* **Exercise description**:
In the entries below, find the string "contacts" and return each line holding it.

*** Opening of Provided records ***

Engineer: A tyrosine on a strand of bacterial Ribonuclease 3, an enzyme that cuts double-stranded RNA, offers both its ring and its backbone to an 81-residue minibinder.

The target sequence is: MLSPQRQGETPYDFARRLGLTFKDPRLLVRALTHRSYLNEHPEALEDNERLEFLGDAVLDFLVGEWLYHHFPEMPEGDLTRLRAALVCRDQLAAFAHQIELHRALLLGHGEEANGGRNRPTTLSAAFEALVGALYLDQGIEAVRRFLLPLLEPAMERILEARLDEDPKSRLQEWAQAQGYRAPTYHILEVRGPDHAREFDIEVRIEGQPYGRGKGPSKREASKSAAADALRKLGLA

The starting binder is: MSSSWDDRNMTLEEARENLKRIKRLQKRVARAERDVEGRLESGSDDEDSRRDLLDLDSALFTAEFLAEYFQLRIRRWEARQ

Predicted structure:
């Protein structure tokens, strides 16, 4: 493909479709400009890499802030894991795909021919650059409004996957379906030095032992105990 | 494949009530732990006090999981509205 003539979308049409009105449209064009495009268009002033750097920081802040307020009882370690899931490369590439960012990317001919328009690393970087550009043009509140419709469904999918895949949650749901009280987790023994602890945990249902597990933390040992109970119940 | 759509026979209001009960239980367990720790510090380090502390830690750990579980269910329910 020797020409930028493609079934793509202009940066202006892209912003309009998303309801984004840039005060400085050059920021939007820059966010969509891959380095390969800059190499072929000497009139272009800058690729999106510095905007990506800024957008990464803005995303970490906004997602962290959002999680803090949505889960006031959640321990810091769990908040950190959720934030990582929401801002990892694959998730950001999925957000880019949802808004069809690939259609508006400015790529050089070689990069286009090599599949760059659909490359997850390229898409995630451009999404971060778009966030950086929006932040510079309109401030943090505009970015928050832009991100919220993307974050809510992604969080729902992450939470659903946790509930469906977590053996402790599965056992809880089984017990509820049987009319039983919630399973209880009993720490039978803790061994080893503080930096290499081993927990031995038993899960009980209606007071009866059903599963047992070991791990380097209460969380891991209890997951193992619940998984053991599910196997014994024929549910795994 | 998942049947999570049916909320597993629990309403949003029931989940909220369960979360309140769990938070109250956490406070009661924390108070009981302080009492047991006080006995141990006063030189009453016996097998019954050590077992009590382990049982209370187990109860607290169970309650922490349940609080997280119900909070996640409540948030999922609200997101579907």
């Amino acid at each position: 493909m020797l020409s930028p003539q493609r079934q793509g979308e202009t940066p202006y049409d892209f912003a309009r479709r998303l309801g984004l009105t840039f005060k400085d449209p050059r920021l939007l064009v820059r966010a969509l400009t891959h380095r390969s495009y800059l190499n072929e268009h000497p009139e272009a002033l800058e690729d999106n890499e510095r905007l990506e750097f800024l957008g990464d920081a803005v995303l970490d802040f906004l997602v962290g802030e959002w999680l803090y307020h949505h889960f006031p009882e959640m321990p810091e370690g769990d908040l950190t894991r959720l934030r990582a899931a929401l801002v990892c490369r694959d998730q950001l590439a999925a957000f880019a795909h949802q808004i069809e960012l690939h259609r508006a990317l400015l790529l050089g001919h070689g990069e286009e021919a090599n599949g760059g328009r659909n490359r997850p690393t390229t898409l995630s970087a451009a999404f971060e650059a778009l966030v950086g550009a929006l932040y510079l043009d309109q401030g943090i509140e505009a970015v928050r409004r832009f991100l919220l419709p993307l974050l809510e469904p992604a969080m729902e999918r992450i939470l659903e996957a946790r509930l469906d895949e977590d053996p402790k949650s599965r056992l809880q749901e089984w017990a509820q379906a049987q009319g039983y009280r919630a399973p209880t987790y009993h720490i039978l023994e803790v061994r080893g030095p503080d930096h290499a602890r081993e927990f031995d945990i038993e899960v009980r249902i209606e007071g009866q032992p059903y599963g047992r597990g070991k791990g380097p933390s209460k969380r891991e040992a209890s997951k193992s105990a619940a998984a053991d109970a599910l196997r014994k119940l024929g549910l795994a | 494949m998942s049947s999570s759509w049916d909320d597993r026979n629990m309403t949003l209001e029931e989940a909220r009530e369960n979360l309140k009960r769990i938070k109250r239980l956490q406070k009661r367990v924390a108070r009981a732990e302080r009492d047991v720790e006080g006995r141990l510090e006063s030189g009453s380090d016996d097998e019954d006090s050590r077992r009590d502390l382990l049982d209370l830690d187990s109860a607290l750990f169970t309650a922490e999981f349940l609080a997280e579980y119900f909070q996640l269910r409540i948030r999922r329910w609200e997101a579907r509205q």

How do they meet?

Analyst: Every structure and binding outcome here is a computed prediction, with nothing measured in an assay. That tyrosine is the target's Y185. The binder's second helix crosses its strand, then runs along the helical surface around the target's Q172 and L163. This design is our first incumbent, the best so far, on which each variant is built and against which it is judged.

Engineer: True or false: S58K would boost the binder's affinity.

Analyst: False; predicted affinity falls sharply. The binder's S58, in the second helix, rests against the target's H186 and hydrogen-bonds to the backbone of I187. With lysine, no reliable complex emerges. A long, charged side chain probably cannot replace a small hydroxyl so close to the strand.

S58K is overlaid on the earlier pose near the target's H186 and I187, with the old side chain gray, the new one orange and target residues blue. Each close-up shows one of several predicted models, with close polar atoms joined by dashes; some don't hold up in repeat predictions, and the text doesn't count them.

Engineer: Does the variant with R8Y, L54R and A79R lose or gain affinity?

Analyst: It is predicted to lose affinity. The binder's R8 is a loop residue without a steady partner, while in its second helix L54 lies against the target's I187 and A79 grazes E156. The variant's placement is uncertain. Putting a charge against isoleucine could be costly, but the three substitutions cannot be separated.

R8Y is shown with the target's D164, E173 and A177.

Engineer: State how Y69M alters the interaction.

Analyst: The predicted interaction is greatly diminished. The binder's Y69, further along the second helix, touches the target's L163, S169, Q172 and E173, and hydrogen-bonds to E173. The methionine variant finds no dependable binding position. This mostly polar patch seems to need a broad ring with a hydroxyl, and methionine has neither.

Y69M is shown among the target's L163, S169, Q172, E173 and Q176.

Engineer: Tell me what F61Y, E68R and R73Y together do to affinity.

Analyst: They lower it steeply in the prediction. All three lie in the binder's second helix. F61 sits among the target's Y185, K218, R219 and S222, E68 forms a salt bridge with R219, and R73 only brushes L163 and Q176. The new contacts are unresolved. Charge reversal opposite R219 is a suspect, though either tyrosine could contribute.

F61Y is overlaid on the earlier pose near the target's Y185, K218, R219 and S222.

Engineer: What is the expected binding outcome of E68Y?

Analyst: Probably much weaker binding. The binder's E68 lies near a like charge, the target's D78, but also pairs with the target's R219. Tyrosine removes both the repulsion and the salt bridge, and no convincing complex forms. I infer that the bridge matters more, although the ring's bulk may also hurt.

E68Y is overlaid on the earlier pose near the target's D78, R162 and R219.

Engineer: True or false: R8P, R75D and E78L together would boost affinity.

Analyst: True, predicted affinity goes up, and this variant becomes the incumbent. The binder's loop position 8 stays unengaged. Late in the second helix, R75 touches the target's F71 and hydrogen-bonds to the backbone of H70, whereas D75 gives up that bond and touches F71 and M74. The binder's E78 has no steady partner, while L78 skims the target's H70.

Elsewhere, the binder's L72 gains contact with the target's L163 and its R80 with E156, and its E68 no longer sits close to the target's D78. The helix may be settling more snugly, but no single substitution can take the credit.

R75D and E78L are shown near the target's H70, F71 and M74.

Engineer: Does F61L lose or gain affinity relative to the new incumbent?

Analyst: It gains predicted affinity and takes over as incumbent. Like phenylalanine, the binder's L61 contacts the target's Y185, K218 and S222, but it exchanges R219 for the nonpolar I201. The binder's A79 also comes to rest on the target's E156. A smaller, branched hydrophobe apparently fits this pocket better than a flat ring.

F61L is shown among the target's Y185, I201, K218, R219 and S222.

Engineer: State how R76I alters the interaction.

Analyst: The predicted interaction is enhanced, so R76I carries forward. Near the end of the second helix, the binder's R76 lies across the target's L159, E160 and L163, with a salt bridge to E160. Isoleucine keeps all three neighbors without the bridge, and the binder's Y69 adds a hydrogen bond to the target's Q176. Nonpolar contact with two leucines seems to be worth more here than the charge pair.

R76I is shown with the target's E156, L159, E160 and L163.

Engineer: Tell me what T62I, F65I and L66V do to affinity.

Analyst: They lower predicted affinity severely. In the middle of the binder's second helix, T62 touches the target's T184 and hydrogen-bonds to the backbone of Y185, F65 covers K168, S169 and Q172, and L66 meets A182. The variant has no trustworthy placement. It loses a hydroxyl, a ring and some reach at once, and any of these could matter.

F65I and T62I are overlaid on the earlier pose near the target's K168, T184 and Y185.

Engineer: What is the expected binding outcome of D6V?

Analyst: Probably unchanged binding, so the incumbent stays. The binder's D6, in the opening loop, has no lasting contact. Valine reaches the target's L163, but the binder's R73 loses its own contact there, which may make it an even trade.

*** Close of Provided records ***
*** Opening of Provided records ***

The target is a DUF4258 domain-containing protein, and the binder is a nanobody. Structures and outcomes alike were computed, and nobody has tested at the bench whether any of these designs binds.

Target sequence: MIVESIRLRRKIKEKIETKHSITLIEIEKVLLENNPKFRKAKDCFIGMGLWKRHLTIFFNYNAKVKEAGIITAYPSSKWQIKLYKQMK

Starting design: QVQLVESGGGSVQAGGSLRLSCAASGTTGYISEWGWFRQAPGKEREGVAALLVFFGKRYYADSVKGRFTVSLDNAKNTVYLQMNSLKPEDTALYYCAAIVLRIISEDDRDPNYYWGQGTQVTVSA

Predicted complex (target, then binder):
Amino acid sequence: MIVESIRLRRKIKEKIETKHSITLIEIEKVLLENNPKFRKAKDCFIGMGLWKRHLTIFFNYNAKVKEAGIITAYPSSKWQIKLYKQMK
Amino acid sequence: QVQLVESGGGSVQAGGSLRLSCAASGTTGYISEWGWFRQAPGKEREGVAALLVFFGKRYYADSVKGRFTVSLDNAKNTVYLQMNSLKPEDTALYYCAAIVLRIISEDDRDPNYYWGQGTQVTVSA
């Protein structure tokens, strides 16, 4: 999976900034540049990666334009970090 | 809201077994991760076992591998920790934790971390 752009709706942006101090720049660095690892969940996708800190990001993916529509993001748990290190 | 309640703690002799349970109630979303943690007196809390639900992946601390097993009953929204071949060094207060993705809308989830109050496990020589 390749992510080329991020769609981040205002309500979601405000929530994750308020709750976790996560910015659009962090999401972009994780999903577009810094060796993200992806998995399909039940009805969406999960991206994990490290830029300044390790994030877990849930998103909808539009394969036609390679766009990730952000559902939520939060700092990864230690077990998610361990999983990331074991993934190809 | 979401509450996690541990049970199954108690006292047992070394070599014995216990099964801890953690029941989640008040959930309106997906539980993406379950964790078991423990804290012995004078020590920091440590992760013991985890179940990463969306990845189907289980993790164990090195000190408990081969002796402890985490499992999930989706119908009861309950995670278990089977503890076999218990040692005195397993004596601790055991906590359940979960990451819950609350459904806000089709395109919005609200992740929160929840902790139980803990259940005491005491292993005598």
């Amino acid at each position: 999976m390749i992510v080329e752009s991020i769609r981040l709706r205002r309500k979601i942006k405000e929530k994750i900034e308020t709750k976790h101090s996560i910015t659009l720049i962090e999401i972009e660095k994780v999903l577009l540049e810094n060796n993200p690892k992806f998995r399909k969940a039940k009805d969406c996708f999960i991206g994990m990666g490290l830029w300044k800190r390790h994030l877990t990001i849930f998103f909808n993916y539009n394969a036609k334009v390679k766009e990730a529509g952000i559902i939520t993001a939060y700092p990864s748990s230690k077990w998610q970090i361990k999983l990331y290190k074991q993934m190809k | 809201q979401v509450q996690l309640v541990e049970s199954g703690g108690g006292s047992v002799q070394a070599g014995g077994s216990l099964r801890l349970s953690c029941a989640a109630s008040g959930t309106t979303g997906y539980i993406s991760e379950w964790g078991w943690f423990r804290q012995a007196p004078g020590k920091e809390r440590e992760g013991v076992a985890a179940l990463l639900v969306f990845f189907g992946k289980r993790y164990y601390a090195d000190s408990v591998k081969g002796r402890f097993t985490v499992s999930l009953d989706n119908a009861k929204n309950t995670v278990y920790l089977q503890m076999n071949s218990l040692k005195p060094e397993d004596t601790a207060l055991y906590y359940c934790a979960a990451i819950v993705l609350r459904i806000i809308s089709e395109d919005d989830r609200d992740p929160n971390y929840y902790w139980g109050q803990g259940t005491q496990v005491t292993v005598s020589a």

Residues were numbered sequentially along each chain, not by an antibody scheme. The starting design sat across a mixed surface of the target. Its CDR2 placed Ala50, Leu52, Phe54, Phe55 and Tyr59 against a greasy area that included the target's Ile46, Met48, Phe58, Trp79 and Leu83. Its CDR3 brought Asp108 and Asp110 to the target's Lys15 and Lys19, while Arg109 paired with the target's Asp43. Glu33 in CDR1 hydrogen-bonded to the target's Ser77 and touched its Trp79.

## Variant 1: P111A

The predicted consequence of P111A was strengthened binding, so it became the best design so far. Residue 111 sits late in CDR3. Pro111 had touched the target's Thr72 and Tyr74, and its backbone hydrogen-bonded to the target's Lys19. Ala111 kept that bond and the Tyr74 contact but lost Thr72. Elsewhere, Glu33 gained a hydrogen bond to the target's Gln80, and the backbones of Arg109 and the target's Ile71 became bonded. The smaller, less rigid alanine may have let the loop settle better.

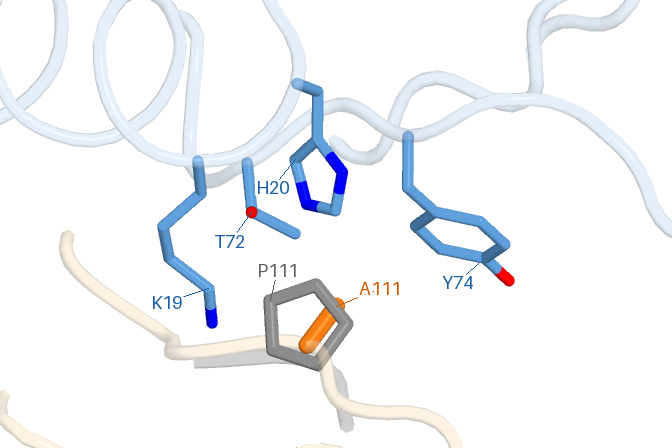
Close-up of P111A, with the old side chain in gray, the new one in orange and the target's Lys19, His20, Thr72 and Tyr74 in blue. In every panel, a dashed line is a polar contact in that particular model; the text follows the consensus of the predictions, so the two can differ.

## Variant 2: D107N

*** Close of Provided records ***
*** Opening of Provided records ***

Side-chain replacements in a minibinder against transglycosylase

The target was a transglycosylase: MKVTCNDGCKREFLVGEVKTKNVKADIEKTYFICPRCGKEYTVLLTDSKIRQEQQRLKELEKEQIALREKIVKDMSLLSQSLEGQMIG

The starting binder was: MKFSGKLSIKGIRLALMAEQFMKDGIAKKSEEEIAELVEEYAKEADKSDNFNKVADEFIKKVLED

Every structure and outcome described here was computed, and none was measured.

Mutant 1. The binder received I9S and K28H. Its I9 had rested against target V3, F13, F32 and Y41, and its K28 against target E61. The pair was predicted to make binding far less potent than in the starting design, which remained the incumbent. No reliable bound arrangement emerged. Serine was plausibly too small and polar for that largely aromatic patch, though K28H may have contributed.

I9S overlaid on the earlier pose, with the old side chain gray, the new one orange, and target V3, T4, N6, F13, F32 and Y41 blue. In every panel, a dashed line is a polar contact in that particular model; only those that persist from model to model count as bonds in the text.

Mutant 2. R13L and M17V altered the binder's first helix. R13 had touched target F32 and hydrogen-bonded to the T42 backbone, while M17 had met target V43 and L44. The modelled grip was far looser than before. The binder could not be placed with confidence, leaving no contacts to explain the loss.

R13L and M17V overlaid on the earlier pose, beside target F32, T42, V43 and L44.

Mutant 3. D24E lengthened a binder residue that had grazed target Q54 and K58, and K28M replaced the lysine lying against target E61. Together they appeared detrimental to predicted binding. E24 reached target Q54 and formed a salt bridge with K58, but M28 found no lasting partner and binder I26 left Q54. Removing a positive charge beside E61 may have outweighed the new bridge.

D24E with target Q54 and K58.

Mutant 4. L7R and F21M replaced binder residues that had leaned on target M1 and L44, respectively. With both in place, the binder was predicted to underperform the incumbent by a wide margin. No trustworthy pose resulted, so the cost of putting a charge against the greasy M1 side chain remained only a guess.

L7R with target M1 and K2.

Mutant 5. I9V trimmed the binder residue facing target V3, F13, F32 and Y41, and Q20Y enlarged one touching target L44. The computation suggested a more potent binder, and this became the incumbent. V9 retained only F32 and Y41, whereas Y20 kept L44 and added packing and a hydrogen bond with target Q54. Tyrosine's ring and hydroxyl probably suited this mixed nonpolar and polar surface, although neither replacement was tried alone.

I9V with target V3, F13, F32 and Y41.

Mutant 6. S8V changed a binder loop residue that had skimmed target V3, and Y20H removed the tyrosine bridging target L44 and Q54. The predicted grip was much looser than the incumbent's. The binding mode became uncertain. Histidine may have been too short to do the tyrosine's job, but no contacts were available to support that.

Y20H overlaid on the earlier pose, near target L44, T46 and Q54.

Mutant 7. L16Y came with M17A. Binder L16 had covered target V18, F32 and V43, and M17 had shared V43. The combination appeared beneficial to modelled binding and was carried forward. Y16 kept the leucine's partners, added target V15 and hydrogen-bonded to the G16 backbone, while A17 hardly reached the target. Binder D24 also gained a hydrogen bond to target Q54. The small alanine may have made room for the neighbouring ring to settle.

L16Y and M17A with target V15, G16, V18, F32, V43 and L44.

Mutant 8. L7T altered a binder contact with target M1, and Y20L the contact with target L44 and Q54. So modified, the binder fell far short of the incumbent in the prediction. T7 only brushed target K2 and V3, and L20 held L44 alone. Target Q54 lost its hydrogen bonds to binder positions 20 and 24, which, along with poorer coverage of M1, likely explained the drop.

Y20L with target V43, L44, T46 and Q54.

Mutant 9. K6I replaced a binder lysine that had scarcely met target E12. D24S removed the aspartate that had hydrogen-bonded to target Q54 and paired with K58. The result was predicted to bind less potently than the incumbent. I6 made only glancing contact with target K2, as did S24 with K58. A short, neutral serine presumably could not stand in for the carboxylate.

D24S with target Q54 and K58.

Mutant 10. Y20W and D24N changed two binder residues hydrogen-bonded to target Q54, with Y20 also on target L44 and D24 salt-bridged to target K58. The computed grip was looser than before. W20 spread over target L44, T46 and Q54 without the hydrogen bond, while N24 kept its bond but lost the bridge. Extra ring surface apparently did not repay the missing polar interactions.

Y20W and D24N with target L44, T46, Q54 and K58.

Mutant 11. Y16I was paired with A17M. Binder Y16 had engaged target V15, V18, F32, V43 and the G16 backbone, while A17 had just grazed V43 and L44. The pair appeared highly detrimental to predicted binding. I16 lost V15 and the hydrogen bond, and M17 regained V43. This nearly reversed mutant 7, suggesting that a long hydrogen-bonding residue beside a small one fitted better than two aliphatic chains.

*** Close of Provided records ***

* **Task result**:
Analyst: They lower it steeply in the prediction. All three lie in the binder's second helix. F61 sits among the target's Y185, K218, R219 and S222, E68 forms a salt bridge with R219, and R73 only brushes L163 and Q176. The new contacts are unresolved. Charge reversal opposite R219 is a suspect, though either tyrosine could contribute.
Analyst: It gains predicted affinity and takes over as incumbent. Like phenylalanine, the binder's L61 contacts the target's Y185, K218 and S222, but it exchanges R219 for the nonpolar I201. The binder's A79 also comes to rest on the target's E156. A smaller, branched hydrophobe apparently fits this pocket better than a flat ring.
Mutant 2. R13L and M17V altered the binder's first helix. R13 had touched target F32 and hydrogen-bonded to the T42 backbone, while M17 had met target V43 and L44. The modelled grip was far looser than before. The binder could not be placed with confidence, leaving no contacts to explain the loss.
Mutant 6. S8V changed a binder loop residue that had skimmed target V3, and Y20H removed the tyrosine bridging target L44 and Q54. The predicted grip was much looser than the incumbent's. The binding mode became uncertain. Histidine may have been too short to do the tyrosine's job, but no contacts were available to support that.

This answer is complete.